How many of the lines in the data contain "bonds"? Give only the number.

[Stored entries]
[Start of section]

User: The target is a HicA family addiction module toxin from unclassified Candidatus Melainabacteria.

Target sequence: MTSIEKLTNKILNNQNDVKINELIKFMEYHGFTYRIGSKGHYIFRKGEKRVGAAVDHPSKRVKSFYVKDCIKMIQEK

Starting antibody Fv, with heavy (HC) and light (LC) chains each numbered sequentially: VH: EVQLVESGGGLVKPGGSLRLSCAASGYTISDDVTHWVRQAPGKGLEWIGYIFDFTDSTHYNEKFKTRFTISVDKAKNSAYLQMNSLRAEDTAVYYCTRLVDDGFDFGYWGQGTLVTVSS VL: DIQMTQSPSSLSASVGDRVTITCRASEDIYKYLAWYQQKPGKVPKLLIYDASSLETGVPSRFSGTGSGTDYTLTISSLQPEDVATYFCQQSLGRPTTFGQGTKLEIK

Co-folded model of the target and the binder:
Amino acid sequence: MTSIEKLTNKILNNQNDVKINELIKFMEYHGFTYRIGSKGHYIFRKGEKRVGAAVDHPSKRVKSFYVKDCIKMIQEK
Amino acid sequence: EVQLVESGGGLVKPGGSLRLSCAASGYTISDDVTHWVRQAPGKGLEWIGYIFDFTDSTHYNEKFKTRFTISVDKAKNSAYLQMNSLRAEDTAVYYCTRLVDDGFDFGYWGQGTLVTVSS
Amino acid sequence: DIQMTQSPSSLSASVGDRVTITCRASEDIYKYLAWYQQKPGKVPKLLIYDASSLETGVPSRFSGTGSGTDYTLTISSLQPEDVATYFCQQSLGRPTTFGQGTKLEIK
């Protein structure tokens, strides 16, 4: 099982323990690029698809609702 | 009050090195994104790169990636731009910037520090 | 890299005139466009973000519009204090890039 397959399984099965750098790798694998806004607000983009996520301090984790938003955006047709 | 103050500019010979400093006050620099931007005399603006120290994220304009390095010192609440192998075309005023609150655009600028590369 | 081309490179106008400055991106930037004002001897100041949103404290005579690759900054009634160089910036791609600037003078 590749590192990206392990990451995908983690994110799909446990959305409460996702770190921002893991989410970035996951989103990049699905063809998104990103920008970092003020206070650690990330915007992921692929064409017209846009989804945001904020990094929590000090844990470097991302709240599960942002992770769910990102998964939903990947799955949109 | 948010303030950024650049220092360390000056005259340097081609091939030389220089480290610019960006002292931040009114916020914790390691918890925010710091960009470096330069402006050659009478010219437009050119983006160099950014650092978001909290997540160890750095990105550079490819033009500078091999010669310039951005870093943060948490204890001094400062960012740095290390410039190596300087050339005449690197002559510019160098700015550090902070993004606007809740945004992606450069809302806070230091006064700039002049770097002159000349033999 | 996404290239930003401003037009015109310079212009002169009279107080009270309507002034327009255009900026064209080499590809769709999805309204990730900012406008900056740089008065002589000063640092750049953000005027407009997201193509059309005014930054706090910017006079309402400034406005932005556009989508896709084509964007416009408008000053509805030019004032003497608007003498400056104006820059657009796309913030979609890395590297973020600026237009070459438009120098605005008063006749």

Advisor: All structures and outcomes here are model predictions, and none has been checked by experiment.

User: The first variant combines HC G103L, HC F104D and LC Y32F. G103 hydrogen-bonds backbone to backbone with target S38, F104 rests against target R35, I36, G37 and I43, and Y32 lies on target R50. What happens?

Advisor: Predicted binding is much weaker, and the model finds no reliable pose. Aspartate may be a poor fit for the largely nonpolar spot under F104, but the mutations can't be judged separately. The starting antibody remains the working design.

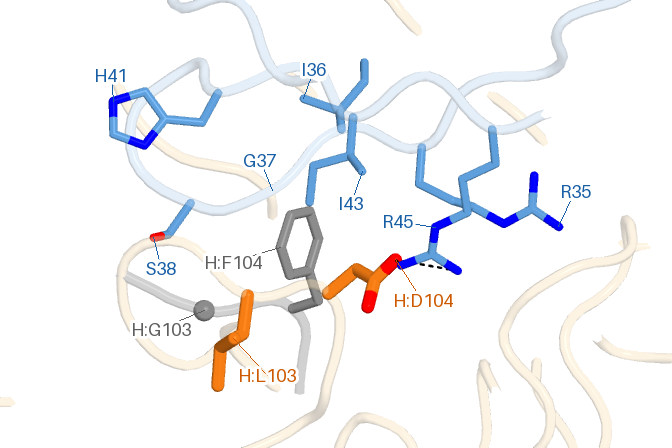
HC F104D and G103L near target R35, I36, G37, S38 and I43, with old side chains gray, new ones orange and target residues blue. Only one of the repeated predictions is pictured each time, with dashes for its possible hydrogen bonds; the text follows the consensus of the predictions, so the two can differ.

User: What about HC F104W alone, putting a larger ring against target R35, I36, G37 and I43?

[End of section]

* EXERCISE RESULT
2